Friday, June 20, 2008

The Drowned World by JG Ballard


This torrid, powerful 1962 novel was a major turning point in J.G. Ballard's career. In this future our old world has been gradually drowned as global warming melts the ice-caps and primordial jungles and swamps have returned to tropical London, recreating the ancient ecology of the Triassic age. According to the logic of Ballardian "inner space", these Turkish-bath surroundings evoke the psychological suction of the deep past, calling the human "hindbrain" back to the enfolding warmth of the womb. The text is rich with dreamy phrases like "the fata morgana of the terminal lagoon" and "the brighter day of the interior, archaeopsychic sun". As various members of an expedition to London busy themselves with more or less futile schemes like draining Leicester Square in hope of loot, the passive central character Kerans moves in his own "neuronic odyssey" to a strange acceptance of and assimilation by this lushly transformed world, vanishing into a final epiphany of heat and light. There is little narrative drive or sense of story (fans of rip-roaring, action-adventure SF tend not to get on with Ballard). The Drowned World is a potent, sensual mood-piece--static, jewelled and unforgettable.

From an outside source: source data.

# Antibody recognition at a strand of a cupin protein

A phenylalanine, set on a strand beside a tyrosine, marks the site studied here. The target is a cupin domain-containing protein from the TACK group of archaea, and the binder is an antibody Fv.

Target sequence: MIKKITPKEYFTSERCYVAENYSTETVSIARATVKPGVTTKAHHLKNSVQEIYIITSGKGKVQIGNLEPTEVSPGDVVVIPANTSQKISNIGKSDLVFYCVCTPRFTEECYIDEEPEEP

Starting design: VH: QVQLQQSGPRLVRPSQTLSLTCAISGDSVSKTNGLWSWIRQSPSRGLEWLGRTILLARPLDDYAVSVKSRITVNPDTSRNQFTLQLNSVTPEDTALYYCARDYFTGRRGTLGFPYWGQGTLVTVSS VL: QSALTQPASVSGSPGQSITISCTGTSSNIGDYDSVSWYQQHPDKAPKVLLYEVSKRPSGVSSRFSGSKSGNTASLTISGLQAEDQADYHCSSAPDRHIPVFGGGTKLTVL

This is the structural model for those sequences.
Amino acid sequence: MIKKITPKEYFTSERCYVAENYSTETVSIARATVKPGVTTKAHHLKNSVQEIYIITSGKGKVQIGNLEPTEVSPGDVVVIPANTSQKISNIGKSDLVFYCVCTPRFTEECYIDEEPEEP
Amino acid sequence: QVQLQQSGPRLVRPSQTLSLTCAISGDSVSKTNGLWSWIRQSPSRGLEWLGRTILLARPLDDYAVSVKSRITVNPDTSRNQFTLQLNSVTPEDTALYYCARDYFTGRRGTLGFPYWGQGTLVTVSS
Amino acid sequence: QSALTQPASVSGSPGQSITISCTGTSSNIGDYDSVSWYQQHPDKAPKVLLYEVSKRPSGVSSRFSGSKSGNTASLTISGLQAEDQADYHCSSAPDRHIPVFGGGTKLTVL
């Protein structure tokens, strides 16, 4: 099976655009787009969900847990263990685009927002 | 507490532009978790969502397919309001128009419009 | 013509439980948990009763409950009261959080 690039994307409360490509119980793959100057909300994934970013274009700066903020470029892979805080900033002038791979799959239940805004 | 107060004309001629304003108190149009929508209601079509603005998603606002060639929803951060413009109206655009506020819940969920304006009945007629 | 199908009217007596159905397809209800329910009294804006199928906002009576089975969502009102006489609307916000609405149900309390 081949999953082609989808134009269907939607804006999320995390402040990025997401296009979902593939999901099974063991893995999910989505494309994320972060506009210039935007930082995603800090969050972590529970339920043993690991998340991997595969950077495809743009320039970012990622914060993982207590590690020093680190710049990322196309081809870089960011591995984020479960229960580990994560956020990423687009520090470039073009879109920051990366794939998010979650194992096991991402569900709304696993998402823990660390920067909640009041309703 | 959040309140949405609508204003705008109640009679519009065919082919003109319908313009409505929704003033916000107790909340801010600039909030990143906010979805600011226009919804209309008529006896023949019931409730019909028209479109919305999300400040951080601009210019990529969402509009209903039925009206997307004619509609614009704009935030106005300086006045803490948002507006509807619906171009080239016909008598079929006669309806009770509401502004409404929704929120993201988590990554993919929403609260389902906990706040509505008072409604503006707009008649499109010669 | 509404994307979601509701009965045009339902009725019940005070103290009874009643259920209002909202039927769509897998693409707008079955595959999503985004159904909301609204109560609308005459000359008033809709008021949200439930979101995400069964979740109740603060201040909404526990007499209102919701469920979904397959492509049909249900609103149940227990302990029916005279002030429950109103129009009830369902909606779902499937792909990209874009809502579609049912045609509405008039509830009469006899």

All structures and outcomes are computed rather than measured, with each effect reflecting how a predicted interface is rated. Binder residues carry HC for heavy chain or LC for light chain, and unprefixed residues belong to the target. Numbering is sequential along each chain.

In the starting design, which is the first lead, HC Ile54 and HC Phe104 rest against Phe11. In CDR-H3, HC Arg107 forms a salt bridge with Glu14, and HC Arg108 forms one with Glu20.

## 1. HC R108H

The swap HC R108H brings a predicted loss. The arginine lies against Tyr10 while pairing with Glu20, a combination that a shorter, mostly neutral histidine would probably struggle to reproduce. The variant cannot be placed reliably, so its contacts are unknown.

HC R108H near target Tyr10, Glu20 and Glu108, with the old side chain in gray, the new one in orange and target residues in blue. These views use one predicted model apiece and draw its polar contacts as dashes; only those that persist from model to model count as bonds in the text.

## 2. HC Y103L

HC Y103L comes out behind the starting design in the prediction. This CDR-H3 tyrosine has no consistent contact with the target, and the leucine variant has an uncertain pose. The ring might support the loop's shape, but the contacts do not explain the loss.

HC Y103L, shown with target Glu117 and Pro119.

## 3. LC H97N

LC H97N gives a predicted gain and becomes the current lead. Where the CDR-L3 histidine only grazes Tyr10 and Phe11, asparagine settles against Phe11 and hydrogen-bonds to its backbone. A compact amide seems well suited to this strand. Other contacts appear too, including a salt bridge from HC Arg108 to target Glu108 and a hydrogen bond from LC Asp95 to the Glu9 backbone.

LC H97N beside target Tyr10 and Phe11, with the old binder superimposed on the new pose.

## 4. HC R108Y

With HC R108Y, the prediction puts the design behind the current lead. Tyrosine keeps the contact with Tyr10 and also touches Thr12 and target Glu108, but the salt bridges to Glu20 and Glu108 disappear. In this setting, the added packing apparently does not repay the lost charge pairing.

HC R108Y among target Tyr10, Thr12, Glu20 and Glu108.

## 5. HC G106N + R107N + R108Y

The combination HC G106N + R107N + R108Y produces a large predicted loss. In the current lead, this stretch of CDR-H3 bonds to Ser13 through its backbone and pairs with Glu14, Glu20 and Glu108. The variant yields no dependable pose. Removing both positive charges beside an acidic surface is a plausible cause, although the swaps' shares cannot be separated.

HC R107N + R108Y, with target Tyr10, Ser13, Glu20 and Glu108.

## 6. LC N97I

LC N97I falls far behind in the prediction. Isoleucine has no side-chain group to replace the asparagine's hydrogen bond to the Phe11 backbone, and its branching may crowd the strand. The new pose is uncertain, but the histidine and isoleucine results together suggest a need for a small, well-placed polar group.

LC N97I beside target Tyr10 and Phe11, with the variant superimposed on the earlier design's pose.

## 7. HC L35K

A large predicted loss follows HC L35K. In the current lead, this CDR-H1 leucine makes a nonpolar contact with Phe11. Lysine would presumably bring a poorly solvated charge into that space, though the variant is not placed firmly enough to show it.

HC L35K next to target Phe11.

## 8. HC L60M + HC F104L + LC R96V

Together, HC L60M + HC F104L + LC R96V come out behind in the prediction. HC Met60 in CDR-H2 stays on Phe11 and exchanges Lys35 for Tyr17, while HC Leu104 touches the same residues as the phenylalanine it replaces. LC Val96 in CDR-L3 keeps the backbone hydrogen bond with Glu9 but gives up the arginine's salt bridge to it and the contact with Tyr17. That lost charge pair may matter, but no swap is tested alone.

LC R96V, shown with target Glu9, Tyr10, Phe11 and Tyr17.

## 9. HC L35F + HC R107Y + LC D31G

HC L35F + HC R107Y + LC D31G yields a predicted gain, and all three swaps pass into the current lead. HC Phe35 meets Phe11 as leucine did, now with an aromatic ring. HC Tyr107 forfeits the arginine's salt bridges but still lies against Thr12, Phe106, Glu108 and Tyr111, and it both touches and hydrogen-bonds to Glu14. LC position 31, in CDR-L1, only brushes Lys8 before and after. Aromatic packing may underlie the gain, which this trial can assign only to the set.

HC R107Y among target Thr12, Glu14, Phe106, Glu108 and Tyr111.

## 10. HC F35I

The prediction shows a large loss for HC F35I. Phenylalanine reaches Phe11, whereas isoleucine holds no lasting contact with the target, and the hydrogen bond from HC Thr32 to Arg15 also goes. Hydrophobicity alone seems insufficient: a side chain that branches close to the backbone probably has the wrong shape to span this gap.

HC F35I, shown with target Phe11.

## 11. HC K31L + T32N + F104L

I wasn't sure what I was getting into when I started this book. I knew it was on the list of 1001 Books To Read Before You Die and virtually nothing else. I hadn't read any of Ballard's other books and I'm not huge into science-fiction. I did enjoy this book though. Very little happens and some of the biology and more science-y related matter went over my head (maybe somebody else can explain to me how humans have memories of living through the Triassic period built into us genetically?), but what kept me going was the language and description of London as a swamp, this journey that the characters are taking back into the Triassic period. It's a fairly short book and worth a read.